* [TASK STATEMENT]: Pick out all lines of the entries that include the word "blue" and copy them.

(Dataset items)
= = = =
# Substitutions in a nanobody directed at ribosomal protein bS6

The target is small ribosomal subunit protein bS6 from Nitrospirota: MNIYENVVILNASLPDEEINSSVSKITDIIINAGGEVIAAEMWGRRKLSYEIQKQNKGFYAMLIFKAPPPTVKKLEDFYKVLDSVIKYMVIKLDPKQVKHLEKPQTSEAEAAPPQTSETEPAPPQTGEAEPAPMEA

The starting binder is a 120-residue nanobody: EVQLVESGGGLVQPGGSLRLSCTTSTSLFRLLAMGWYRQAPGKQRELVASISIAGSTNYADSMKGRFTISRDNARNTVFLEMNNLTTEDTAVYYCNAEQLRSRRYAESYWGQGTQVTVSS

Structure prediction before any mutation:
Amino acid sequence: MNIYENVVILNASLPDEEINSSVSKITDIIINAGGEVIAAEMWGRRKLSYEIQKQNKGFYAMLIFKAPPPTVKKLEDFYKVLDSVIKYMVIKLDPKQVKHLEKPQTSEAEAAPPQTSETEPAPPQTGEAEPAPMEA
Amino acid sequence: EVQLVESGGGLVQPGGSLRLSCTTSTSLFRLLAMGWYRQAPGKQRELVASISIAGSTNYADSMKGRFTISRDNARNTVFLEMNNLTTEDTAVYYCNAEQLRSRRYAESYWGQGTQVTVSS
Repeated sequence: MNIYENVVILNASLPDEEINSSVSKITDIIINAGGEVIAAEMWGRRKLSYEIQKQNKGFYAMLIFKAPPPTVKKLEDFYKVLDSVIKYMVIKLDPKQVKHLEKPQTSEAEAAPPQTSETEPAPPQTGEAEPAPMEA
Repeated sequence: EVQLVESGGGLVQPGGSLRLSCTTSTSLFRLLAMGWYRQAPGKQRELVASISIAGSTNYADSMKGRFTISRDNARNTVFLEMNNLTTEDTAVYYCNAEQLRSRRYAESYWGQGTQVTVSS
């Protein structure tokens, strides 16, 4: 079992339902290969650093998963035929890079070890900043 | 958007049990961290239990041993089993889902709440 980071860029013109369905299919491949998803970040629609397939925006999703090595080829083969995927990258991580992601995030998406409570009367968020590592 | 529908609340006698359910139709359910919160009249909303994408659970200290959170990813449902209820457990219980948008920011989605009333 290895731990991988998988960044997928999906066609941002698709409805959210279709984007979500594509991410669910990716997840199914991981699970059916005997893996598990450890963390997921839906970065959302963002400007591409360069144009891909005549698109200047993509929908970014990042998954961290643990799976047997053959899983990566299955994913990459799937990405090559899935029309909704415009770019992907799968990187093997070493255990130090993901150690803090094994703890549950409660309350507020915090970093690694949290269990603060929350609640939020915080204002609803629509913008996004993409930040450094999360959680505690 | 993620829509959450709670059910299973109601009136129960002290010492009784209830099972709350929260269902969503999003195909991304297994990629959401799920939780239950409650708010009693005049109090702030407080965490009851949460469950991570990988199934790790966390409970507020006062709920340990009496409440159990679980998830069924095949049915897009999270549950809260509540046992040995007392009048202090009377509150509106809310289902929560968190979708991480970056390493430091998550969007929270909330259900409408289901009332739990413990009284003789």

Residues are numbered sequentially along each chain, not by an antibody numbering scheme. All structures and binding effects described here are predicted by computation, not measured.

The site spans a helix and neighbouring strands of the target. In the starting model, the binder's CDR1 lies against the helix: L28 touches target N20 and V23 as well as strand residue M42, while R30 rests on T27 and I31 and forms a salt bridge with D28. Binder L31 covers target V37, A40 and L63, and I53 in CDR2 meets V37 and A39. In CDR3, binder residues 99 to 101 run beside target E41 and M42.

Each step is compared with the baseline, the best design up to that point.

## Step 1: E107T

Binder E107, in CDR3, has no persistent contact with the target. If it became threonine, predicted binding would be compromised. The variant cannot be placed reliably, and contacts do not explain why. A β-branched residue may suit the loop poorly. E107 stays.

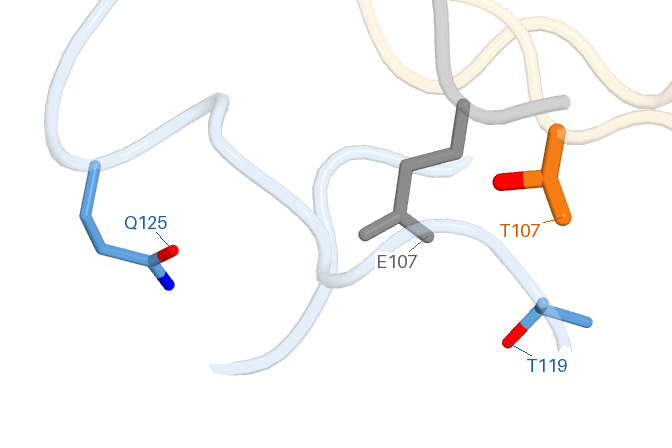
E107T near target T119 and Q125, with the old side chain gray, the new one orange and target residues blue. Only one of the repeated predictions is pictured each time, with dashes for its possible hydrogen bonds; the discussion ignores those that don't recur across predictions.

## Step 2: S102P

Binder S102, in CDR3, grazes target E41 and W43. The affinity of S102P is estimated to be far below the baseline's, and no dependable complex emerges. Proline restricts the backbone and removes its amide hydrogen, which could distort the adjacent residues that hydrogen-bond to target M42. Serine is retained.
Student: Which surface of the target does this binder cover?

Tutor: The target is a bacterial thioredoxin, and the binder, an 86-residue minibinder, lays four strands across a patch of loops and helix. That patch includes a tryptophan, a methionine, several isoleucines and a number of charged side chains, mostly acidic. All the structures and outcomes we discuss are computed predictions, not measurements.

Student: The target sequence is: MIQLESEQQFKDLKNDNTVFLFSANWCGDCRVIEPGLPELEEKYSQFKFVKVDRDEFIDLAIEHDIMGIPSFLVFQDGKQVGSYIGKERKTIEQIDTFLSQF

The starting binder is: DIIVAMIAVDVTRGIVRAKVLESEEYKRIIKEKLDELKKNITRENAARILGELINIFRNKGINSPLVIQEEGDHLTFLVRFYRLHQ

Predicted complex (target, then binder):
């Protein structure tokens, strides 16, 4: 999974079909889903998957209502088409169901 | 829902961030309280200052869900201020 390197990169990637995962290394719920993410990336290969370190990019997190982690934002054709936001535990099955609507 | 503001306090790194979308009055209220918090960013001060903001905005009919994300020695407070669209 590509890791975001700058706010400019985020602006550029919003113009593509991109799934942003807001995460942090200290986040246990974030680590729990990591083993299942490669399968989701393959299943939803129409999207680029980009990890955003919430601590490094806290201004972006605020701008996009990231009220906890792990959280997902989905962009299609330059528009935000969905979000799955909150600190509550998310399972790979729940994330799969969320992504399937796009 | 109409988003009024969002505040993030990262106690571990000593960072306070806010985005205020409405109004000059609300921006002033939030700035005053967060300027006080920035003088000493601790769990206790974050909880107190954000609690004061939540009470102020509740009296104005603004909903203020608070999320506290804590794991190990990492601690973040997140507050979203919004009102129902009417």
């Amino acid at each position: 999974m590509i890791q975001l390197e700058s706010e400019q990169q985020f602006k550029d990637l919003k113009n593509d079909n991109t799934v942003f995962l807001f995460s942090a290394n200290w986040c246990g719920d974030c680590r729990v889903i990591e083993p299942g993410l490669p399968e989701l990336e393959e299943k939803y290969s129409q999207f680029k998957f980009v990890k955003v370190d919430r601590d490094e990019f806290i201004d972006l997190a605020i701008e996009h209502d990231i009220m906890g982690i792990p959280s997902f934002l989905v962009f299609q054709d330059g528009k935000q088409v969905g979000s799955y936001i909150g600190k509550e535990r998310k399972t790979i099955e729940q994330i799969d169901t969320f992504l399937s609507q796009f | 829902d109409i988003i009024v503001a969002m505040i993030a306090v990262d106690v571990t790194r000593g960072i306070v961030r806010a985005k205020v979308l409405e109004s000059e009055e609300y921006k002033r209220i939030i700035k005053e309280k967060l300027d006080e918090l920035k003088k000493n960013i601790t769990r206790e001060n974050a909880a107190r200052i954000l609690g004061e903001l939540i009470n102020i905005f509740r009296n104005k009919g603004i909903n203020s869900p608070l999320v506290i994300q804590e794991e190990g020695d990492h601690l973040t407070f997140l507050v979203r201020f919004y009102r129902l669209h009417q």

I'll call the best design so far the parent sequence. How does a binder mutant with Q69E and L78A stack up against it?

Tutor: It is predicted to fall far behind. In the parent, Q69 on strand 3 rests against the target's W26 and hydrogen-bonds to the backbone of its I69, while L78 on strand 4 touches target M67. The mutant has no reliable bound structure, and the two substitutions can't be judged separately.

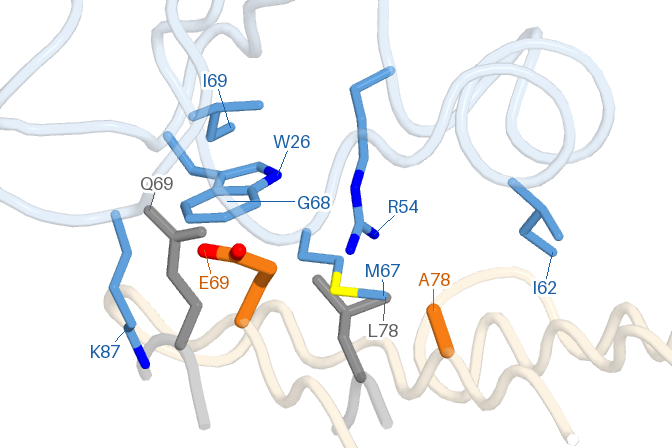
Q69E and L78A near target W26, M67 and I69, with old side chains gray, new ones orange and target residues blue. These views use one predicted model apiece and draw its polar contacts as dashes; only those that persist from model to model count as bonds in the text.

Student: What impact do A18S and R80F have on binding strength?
= = = =
* [ANSWER]:
E107T near target T119 and Q125, with the old side chain gray, the new one orange and target residues blue. Only one of the repeated predictions is pictured each time, with dashes for its possible hydrogen bonds; the discussion ignores those that don't recur across predictions.
Q69E and L78A near target W26, M67 and I69, with old side chains gray, new ones orange and target residues blue. These views use one predicted model apiece and draw its polar contacts as dashes; only those that persist from model to model count as bonds in the text.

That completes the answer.